Allow reversed index navigation to use ASC-indices for DESC sorting and vice versa.

priority = medium
complexity = implementation
Referential integrity without indices

Implement (optionally) foreign keys that are not enforced by indices. Also provide an ability to reuse the existing index for a constraint.

priority = medium
complexity = design
Bulk load/import

Implement effective massive load ability. Provide utility/syntax to use different input formats (csv, xml schema, etc) for import.

priority = medium
complexity = design
Bi-directional cursors

Consider implementation of scrollable cursors inside the engine or provide a thin layer at the top of the RSB hierarchy to implement the feature via the caching.

priority = low
complexity = research
XML integration

Provide at least fetch to XML and insert from XML abilities. Consider having BLOB SUB_TYPE XML and implementing XPath queries.

priority = low
complexity = research

Obviously, the aforementioned list is not complete, it includes only the changes that we consider mostly important. If this list misses your favourite wish, speak now!

Now let's create a matrix where most preferrable and easy-to-do features are placed in the top-left corner and most hard-to-implement and/or less wanted ones are in the bottom-right corner. If you'll be moving from one of these corners to another you'll see a most probable feature implementation roadmap. Recalling what has been said before, we could imagine a more detailed roadmap:

Firebird 3.0 (the merged version):

Monitoring
Asynchronous statement cancellation
Embedded users / SQL users management
More built-in functions
Temporary tables
SQL functions
Recursive queries
Faster outer joins
SMP support in SS
Compiled statements cache
External functions/procedures

As you can see (and as it has been stated earlier), version 3.0 is expected to include the work already done and a few features that are highly wanted and relatively easy to implement. Everything else tends to slow the development down and hence is excluded from the above list.

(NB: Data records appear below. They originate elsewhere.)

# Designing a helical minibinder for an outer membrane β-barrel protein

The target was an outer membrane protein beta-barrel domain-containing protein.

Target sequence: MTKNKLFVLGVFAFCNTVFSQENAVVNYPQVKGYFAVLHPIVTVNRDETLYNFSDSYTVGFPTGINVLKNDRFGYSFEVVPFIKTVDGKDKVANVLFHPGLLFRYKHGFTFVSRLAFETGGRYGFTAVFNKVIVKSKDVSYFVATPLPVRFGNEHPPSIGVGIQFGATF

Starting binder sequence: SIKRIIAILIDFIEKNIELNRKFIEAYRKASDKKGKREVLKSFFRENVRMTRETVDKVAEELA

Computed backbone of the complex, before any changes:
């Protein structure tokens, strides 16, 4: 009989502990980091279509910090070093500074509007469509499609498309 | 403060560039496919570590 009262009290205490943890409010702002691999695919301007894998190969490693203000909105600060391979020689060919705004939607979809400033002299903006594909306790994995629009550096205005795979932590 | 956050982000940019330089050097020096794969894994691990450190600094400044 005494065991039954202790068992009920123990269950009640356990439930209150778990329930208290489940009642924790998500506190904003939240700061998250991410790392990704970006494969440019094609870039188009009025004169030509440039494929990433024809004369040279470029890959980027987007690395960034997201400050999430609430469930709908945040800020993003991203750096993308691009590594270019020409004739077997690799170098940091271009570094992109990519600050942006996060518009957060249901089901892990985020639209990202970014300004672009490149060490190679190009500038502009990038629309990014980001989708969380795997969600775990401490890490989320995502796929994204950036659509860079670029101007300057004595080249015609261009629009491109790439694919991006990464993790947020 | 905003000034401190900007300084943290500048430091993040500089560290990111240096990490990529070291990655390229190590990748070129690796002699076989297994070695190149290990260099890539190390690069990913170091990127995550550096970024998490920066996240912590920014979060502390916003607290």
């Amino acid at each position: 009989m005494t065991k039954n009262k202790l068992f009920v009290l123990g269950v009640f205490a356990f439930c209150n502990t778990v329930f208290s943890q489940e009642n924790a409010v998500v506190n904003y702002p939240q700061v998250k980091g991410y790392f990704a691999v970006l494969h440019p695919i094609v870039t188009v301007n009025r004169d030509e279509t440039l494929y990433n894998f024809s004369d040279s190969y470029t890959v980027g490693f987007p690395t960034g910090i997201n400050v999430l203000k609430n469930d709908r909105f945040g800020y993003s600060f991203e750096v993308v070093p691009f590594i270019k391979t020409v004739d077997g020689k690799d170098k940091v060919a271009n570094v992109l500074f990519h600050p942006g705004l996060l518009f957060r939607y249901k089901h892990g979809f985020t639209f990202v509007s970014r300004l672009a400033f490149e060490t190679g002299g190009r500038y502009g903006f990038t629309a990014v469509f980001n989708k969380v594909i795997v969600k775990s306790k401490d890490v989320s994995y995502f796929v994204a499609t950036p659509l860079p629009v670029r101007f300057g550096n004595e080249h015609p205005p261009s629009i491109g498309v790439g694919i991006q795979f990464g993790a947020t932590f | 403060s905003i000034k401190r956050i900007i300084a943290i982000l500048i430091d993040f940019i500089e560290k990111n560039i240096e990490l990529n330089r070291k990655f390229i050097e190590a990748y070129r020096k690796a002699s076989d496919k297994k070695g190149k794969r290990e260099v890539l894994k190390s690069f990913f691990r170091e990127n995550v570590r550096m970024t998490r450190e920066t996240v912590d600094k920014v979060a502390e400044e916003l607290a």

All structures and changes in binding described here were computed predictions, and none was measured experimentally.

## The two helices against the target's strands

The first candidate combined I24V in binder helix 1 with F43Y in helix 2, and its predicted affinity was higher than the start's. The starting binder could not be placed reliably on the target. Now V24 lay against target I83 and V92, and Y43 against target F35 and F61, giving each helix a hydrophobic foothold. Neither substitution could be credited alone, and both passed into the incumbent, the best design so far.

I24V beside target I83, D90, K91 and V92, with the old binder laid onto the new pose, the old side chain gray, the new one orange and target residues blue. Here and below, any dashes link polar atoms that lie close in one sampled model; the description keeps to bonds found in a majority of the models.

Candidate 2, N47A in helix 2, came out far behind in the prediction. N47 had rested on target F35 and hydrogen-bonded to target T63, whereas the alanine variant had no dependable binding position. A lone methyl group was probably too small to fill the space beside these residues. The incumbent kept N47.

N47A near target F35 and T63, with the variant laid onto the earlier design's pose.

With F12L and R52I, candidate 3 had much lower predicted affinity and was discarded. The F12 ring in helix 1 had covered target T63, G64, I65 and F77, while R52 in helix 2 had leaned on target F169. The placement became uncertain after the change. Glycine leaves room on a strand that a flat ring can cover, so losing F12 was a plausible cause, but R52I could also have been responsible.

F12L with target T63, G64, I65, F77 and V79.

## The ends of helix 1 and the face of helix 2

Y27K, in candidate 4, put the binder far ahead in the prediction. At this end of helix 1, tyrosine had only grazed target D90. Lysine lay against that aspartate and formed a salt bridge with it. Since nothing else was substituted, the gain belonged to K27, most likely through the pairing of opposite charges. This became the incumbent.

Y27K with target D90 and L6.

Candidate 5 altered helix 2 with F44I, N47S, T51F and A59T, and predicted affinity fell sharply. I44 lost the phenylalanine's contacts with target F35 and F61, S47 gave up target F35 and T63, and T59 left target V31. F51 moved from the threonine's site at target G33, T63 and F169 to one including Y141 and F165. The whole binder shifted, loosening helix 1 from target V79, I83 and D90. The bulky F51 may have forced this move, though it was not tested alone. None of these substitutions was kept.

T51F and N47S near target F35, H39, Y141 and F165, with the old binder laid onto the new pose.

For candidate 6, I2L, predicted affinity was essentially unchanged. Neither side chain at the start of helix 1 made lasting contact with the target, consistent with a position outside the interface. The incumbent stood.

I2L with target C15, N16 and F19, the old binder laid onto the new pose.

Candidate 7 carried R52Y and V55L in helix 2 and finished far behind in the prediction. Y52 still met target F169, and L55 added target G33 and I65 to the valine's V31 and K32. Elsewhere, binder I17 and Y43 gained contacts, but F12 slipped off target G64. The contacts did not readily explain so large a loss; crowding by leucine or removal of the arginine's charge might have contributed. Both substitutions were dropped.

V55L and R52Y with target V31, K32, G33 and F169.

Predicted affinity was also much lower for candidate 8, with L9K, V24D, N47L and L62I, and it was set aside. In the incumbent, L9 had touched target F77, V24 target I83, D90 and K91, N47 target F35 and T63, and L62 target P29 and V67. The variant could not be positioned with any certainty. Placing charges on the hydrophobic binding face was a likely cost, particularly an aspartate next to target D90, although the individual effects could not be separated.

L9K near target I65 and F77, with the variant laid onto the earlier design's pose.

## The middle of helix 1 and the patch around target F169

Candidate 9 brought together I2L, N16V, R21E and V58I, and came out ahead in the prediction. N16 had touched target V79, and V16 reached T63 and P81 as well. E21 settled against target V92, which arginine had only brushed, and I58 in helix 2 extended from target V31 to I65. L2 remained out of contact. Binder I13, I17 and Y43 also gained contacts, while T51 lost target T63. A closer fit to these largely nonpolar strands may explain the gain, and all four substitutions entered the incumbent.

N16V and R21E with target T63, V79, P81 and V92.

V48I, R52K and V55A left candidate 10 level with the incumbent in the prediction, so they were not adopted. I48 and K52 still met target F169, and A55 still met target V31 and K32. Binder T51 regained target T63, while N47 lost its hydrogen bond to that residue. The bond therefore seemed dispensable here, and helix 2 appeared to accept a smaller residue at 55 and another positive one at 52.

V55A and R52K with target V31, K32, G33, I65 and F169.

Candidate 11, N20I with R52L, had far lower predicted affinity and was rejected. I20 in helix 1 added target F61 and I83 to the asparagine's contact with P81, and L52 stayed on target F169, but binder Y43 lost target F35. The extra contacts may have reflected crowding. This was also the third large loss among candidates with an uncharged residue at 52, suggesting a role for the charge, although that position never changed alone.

Firebird 3.0+ (the next major version):

Detailed logging/audit
SQL tracing/profilingUser permissions for metadata
Pluggable authentication modules
Security groups
Long exact numeric implementation
Domains everywhere
Regular expressions
TEXT BLOB compatible with [VAR]CHAR
Reliable logical backup
Optimizer improvements
Statement consistency/atomicy, read committed compliance
Optimized network protocol
Bi-directional indices
Referential integrity without indices
Bulk load/import

It would also be excellent to design schemas/namespaces and longer metadata names for 3.0+, but no promises here. The same for external data sources and deferred constraints.

Firebird 3.0++ (something we don't have a schedule for yet):

PSQL debugging extentions/hooks
Database encryption
More access paths
Full-text search
Clustering
Bi-directional cursors
XML integration

Of course, some intermediate or minor releases may happen in the meantime, as we'll try to make the release cycles shorter. As soon as the details are discussed and agreed on among the project admins, you'll see both an actual short-term roadmap and an expected long-term roadmap on our site.